Exercise data START

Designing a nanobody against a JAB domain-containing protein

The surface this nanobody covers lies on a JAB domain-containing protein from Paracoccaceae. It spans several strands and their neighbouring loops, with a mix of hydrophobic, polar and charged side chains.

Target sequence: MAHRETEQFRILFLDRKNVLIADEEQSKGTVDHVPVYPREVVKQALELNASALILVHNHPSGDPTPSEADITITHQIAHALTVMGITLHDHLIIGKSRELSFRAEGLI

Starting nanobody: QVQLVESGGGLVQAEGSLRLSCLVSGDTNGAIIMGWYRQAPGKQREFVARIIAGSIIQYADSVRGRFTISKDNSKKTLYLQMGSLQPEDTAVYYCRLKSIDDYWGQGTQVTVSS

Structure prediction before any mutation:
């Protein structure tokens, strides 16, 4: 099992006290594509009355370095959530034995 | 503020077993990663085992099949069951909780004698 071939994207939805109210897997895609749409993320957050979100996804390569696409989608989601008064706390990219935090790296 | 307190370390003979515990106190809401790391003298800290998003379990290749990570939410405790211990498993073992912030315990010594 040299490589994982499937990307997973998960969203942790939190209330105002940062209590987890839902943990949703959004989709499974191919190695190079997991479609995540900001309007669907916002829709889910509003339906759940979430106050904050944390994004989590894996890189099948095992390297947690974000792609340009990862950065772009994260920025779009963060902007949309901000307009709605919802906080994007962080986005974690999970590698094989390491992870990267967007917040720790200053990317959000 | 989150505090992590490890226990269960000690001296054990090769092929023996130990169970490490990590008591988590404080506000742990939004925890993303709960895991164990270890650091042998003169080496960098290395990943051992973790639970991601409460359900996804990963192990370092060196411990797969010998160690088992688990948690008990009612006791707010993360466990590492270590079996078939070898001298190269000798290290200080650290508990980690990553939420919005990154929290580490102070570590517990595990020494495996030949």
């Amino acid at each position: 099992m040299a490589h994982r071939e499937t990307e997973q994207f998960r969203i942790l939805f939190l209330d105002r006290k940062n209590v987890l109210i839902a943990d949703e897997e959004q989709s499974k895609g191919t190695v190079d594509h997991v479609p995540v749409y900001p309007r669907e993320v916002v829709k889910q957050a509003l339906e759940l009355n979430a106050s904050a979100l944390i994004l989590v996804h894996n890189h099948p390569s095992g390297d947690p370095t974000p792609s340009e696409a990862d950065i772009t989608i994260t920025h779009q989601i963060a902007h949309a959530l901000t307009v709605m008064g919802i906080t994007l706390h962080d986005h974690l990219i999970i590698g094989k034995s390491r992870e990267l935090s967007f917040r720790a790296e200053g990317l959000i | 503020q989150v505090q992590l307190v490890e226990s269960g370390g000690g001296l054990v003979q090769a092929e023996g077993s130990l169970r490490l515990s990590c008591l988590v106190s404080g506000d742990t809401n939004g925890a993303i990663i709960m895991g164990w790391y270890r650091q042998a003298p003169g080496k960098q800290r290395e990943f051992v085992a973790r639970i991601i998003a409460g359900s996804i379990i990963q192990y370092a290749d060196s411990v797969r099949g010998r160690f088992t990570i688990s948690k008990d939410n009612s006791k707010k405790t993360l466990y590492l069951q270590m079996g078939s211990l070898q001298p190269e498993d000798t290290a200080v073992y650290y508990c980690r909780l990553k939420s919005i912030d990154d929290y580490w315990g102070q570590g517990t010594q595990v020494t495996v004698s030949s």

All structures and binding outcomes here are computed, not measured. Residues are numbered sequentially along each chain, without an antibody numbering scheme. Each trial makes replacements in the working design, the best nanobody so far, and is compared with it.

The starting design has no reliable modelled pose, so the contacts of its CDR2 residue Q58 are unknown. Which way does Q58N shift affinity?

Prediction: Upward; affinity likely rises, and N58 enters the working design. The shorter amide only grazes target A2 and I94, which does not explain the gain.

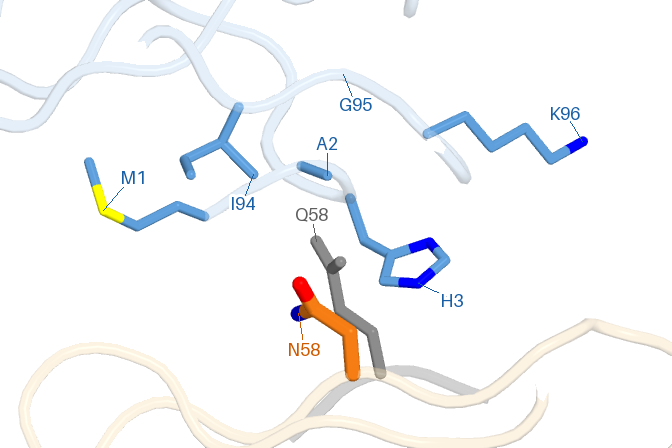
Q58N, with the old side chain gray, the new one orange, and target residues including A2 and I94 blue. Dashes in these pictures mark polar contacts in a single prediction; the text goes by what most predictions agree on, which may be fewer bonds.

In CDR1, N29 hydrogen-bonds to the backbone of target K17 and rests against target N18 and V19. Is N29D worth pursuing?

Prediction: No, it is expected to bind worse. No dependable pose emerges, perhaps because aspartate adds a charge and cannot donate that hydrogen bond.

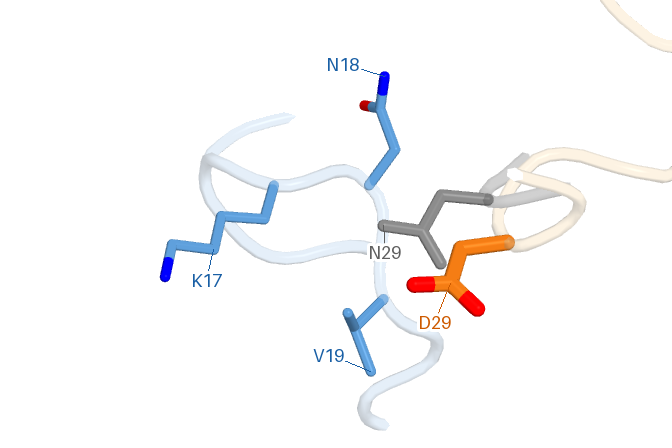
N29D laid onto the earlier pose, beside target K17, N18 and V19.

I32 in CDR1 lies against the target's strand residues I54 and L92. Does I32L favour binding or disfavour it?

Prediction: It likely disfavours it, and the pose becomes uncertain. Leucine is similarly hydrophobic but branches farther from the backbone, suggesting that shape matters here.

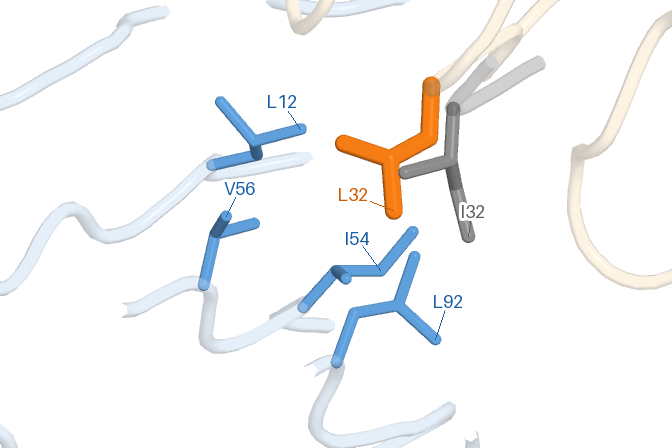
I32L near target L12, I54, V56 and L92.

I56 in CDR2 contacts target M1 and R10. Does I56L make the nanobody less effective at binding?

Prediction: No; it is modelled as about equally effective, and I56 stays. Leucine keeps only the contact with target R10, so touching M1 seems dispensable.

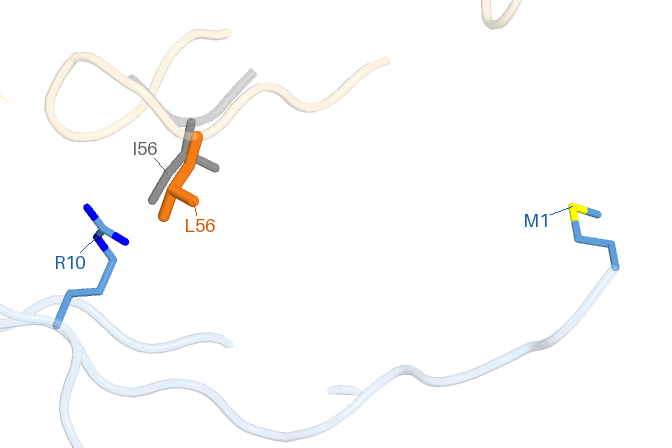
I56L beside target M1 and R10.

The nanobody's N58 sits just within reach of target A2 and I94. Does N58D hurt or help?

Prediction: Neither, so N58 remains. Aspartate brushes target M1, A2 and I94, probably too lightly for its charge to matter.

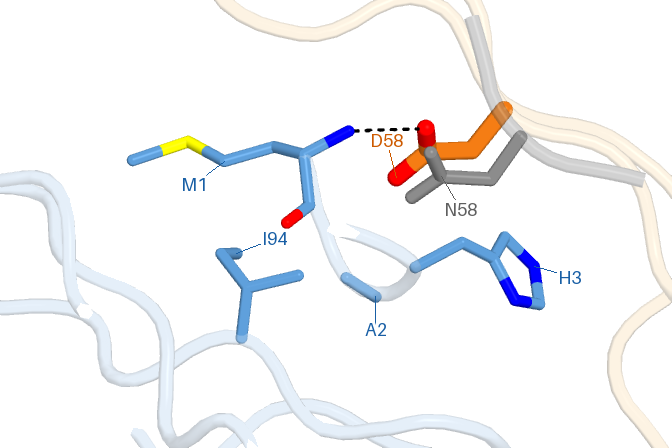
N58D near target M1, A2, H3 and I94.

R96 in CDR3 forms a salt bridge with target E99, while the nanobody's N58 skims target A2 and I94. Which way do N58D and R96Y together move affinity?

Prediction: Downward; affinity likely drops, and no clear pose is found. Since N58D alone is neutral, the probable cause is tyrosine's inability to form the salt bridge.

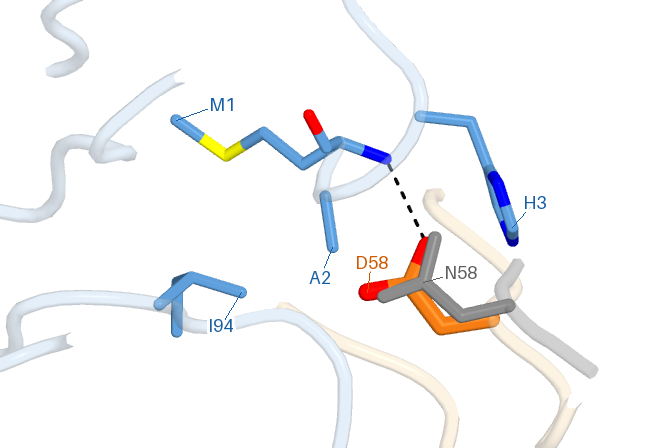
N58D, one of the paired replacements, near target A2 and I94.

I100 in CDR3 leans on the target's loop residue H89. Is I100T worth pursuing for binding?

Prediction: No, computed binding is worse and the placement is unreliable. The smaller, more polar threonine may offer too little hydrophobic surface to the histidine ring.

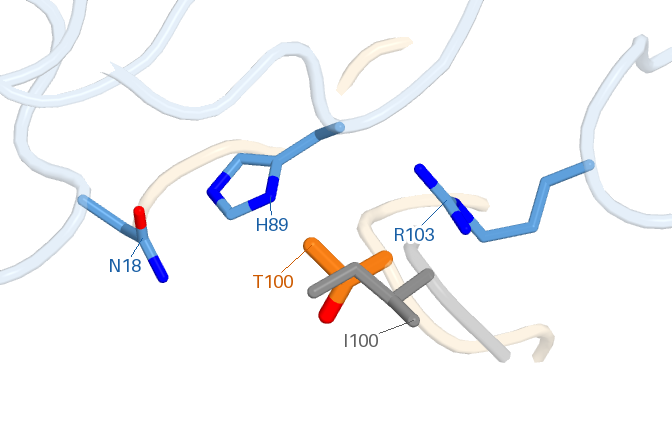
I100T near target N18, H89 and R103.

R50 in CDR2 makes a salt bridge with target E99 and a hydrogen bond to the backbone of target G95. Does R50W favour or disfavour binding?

Exercise data END
Exercise data START

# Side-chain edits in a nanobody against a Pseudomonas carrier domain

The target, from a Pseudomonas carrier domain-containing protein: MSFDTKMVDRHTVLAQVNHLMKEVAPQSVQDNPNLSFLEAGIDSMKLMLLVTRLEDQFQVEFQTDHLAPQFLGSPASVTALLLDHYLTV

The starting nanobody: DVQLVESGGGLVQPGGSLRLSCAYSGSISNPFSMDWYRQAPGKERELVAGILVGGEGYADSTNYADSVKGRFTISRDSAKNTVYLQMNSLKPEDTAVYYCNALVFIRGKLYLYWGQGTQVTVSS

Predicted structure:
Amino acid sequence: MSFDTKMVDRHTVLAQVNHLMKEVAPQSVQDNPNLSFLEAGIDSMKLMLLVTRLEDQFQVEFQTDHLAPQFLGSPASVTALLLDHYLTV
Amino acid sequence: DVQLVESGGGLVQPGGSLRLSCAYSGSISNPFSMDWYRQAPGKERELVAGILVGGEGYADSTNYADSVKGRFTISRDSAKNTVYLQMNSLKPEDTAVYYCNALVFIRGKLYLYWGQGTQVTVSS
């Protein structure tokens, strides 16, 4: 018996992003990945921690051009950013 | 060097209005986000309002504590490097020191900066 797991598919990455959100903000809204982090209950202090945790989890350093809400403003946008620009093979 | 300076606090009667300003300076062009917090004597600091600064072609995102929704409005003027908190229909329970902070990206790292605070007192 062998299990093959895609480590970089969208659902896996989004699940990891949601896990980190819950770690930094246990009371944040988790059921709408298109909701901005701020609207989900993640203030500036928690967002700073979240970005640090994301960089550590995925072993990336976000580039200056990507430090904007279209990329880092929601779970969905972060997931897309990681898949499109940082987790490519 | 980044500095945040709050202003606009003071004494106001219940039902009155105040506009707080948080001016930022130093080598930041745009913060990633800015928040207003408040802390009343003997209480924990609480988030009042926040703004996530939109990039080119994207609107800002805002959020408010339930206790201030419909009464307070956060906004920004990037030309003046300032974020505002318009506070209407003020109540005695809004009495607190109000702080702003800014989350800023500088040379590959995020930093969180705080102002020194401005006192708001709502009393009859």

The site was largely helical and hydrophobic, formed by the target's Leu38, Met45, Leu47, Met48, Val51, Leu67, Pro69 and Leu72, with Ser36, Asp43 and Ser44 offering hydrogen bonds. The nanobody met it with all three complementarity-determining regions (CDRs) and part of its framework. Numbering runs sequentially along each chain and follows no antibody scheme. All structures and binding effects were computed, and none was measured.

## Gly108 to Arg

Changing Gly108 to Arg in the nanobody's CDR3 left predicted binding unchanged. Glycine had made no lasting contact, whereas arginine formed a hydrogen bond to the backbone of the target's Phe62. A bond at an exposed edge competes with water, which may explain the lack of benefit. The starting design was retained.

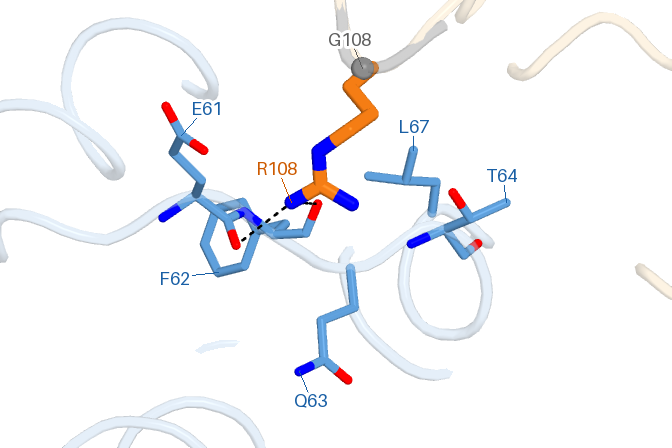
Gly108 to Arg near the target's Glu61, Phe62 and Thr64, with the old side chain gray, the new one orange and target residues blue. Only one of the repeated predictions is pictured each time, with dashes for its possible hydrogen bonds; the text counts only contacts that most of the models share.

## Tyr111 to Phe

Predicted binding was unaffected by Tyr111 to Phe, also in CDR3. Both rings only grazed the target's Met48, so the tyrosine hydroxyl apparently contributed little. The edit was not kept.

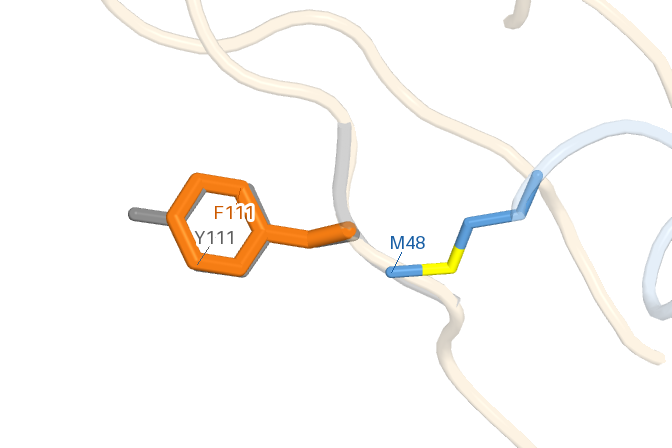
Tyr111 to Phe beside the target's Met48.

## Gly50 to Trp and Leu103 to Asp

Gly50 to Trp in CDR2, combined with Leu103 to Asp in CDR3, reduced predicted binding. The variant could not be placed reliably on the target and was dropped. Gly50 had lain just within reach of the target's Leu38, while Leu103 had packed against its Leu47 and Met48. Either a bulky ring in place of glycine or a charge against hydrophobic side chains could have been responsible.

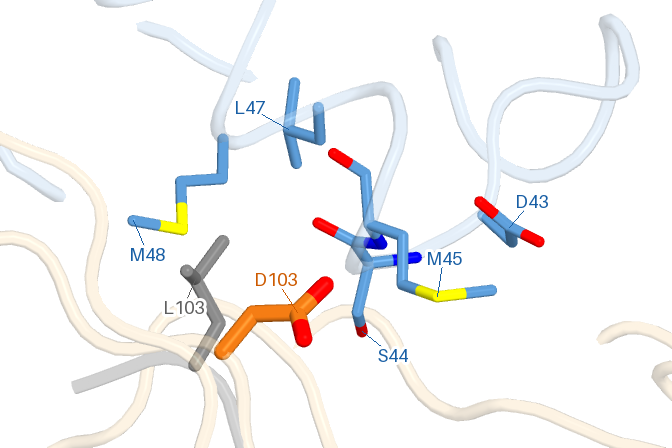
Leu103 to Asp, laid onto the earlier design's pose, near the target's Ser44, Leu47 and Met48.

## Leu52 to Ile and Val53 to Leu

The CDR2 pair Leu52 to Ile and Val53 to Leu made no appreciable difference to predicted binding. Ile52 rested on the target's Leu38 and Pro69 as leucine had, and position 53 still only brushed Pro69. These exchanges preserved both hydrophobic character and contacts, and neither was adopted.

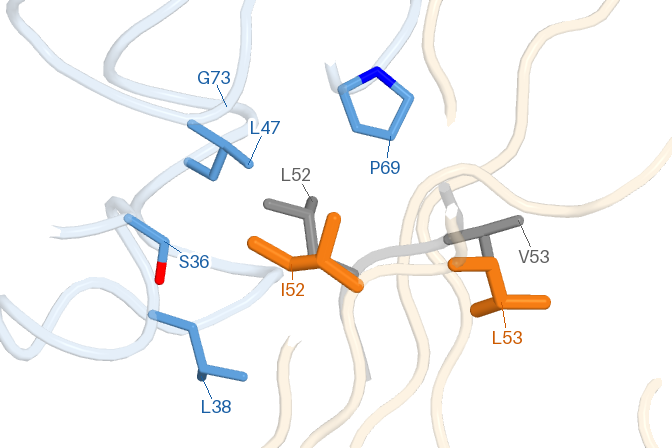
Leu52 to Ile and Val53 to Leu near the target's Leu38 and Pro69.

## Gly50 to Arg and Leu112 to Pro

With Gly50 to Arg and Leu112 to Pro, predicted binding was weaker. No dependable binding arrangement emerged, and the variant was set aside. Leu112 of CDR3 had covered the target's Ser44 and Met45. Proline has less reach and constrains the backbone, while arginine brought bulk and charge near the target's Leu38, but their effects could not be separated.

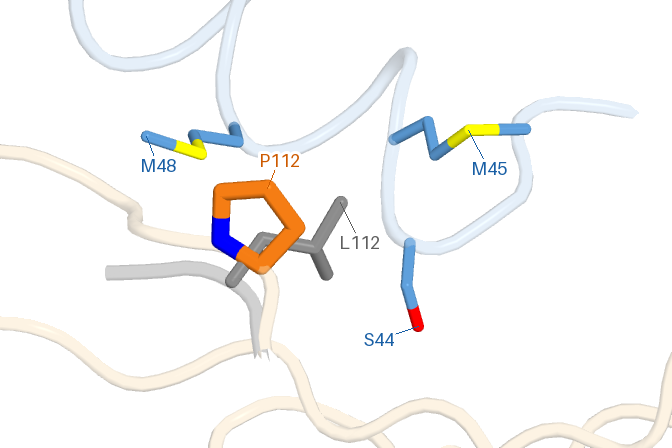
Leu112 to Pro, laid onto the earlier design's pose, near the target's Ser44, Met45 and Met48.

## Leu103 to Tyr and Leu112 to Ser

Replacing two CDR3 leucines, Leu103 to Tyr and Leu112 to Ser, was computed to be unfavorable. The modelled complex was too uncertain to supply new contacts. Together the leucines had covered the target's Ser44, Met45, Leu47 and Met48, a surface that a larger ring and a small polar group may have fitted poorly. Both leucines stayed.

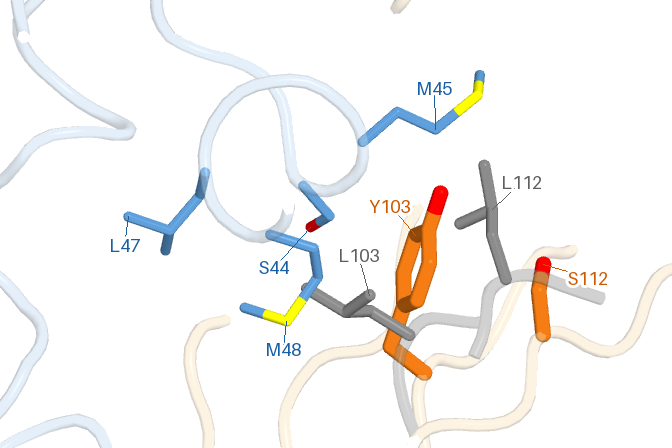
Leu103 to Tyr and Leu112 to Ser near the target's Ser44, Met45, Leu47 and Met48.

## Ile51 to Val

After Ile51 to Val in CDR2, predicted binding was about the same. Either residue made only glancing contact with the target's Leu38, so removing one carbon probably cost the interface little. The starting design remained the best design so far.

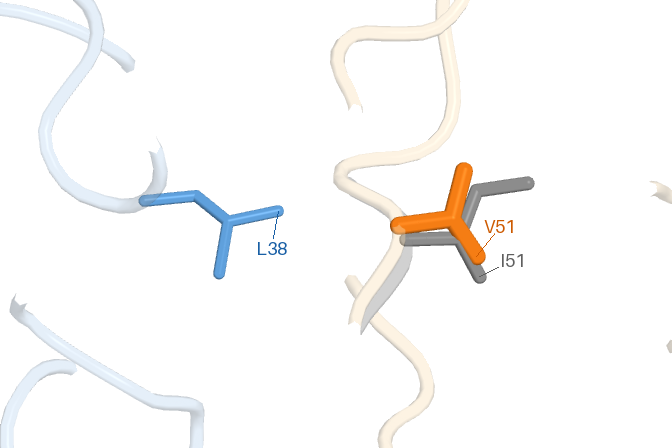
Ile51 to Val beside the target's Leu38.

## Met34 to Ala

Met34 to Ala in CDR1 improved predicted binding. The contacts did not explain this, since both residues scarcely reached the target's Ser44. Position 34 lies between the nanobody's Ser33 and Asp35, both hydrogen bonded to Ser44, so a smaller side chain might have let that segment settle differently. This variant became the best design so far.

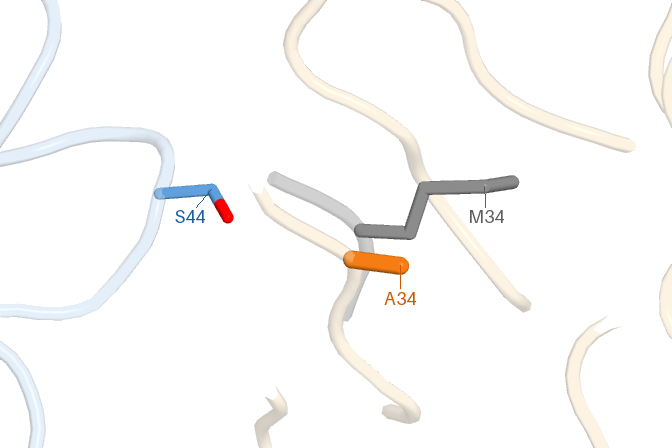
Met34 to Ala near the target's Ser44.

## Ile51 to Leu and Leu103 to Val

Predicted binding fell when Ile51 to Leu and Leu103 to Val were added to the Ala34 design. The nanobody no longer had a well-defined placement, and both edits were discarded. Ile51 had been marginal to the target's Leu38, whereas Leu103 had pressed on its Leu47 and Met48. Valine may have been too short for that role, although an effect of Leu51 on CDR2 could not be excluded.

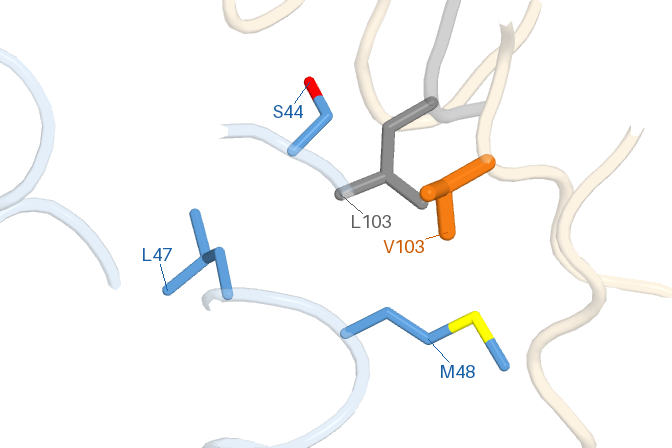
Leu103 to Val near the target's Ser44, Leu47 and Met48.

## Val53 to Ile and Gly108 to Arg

Exercise data END

Copy exactly the material above from the line with "I56L beside target M1 and R10." to the line with "R96 in CDR3", ends included, and nothing else. Leave out any picture.

◆ Response below
I56L beside target M1 and R10.

The nanobody's N58 sits just within reach of target A2 and I94. Does N58D hurt or help?

Prediction: Neither, so N58 remains. Aspartate brushes target M1, A2 and I94, probably too lightly for its charge to matter.

N58D near target M1, A2, H3 and I94.

R96 in CDR3 forms a salt bridge with target E99, while the nanobody's N58 skims target A2 and I94. Which way do N58D and R96Y together move affinity?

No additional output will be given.